2. The Hubbard Model Approach and Related Considerations

Let us start by reminding the reader that to describe the dynamics of the carriers on the CuO₂ planes of the superconducting cuprates, the formalism of the three-band Hubbard model is well-known [35]. Under this framework, the electronic states are close to the Fermi energy ($E_F$) and can be described reasonably well by a single-band tight-binding model on a square lattice with second-neighbor hoppings [36]. This supports the idea that, on the one hand, the current density in the superconducting state of HTS materials can be incorporated via a single-band Hubbard model on a square lattice where the second-neighbor charge-bond interaction (correlated hopping) leads to the formation of Cooper pairs with d-wave symmetry. On the other hand, low-temperature superconductors showing an isotropic gap in all directions can be treated by an s-wave pairing function, where a generalized Hubbard model that includes the nearest-neighbor hopping (t) and the so-called nearest-neighbor correlated hopping interaction (∆t) can explain superconducting states with an extended s-symmetry gap [37]. Thus, for d-wave superconductors, our model contains the nearest-neighbor ($\mathsf{\Delta }t$) and second-nearest-neighbor ($\mathsf{\Delta }{t}_3$) correlated hopping interactions, in addition to the on-site ($U$) and inter-site ($V$) Coulombian repulsions [38].

The mean-field electronic dispersion relation (${\epsilon }_{MF}$) in a square lattice includes the mean-field single-particle hopping that is a function of the electron density ($n$). Therefore, the superconducting state requires solving a couple of integral equations for a set of Hamiltonian parameters, which, in our case, is set to reach a critical temperature $T_c\approx 100\mathrm{K}$, for the sake of generality. Additionally, within the semiclassical theory of metals, the current density (J) is given by $J=\rho qv$, where $\rho$ is the volume density of charge carriers, $q$ is their charge, and $v$ is their mean velocity. Notwithstanding, it is worth reminding the reader that for explaining the depth penetration phenomena in superconductors, the statements of the BCS theory imply that the mean velocity of Cooper pairs must be assumed (as a first approach) within the previous formula.

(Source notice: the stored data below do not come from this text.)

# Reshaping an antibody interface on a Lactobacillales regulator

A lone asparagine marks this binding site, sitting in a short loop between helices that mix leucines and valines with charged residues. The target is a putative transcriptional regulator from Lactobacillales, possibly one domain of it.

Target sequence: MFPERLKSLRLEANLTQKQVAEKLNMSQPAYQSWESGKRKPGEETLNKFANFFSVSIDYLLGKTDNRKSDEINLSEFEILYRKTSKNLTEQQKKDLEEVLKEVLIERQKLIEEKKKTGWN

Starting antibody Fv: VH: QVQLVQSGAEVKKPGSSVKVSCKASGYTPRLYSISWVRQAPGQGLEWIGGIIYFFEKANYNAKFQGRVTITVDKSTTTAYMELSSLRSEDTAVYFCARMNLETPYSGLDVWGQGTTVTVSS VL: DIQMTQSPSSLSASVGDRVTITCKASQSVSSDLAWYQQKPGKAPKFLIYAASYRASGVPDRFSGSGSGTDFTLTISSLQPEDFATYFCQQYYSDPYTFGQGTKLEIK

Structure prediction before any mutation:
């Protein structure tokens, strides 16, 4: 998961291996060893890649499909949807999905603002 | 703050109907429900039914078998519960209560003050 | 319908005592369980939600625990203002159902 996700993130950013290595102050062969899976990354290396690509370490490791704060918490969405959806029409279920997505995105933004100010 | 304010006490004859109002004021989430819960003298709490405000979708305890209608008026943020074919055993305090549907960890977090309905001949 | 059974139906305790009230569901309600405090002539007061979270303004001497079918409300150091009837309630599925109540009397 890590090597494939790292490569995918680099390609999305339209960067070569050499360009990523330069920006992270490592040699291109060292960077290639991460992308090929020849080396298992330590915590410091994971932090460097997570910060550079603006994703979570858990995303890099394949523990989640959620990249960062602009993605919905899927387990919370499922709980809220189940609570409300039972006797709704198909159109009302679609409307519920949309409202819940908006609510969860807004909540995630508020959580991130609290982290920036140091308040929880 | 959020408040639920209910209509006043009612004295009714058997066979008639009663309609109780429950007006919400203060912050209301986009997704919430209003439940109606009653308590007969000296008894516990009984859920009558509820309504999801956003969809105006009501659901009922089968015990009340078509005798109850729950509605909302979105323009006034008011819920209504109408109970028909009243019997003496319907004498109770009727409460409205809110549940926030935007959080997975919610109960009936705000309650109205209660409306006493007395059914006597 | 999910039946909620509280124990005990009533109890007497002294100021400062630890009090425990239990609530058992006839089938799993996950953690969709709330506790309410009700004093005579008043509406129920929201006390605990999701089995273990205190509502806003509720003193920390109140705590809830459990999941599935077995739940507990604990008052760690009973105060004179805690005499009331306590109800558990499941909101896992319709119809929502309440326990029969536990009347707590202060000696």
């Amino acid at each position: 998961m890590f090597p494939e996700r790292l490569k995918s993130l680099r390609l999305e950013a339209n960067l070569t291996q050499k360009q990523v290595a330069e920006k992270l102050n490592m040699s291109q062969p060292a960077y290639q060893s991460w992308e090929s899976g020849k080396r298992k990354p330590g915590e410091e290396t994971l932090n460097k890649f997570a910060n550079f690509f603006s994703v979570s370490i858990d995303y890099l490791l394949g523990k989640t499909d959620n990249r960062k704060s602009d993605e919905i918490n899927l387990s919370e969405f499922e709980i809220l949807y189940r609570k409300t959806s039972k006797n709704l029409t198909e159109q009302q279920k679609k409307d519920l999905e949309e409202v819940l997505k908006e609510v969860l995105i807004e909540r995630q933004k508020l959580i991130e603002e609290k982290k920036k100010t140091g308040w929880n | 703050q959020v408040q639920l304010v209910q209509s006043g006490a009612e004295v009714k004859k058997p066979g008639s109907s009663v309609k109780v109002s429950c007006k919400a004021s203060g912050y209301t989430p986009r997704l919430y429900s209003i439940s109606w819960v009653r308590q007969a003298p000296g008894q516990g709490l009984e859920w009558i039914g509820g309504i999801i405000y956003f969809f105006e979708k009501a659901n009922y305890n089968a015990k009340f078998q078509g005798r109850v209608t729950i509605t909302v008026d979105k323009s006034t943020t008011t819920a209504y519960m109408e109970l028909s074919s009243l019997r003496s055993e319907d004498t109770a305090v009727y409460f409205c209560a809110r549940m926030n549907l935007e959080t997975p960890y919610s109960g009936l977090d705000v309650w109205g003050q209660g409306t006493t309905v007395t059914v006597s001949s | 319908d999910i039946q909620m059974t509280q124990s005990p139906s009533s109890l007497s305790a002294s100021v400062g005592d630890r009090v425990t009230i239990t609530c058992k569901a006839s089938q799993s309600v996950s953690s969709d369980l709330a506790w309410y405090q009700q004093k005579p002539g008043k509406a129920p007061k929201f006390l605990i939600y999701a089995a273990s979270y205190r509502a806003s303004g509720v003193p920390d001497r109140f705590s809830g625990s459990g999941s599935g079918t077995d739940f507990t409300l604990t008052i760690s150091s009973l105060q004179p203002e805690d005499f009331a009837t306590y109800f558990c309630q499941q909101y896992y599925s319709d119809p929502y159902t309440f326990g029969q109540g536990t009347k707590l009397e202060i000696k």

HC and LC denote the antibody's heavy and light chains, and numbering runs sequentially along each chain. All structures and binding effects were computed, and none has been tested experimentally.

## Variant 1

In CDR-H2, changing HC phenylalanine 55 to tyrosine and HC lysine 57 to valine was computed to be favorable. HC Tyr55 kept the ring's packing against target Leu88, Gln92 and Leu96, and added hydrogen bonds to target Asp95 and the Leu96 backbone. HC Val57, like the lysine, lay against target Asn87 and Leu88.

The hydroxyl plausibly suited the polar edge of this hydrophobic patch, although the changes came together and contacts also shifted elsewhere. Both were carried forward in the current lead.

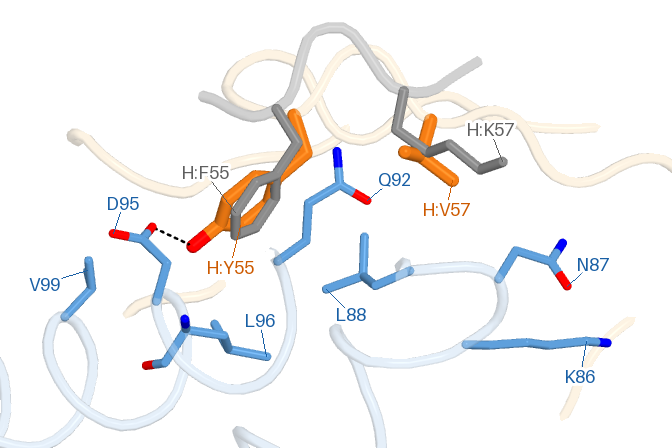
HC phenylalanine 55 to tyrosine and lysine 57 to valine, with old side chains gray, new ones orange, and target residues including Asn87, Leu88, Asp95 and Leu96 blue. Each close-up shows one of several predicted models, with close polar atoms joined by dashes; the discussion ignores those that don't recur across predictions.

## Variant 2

However, from the viewpoint of quantum mechanics, it is not truly possible to know whether the current density of electrons in the superconducting state satisfies a relation of the form $J=\rho qv$, but at least some fundamental considerations can be made:

• The electrons in the superconductor state travel across the crystal at a finite velocity (v) of less than c. Otherwise, there would not be a finite critical current.
• In a dispersive medium, the velocity of electrons can be estimated by the gradient of the relation of dispersion ε(k), but in the case of superconductors, it needs to be estimated from the quasiparticle’s relation corresponding to Cooper pairs.
• The electronic states that mainly participate in the formation of Cooper pairs are those near the Fermi; therefore, the higher velocity corresponds to that on the FS. Thus, for a given direction of $\mathit{k}$, the group velocity involves the states $\mathit{k}$ such that $\left|\mathit{k}\right|<\left|{\mathit{k}}_F\right|$ and $\left|v\left(\mathit{k}\right)\right|\le \left|v\left({\mathit{k}}_F\right)\right|$.
• The Cooper pairs are formed by electrons with the wave vectors k and −k, whereby an electron travels in an opposite direction from the other. Analogously to the Mott-insulator transition, hole doping is considered for the carriers’ density from when it is half-filled [39].
• In anisotropic superconductivity, the electrons with wave vectors close to the nodes have a weak superconducting gap and require very low temperatures to form the Cooper pairs; therefore, the anti-nodal states play a more dynamic role in carrying the superconducting current [40].

With the above considerations, an appropriate expression for $J$ in a superconductor can then be written as

$$J=\rho q{v}_g ,$$

(1)

where $\rho$ is the number of carriers per volume unit, which for YBCO tapes with $J$ in the order of MA/cm² is approximately ${10}^{22}/{\mathrm{cm}}^3$ [41], the carrier charge is $q=2e$, with $e$ the bare charge of the electron. The group velocity ($v_g$) is given by

$$v_g\left(\mathit{k}\right)=\frac{1}{\hslash }\left|\nabla E\left(\mathit{k}\right)\right|$$

(2)

where $E\left(\mathit{k}\right)$ is the dispersion of the relation of the quasiparticles. It is important to mention that the Equation (1) $J$ is equivalent to that of the radiant flux in one dimension ($J=\frac{1}{2m}\left({\psi }^{*}{p}_x\psi +\psi p_x^{*}{\psi }^{*}\right)$, where $\psi$ is the wave function and $p_x=\left(\frac{\hslash }{i}\right)\frac{d}{dx}$ is the momentum operator).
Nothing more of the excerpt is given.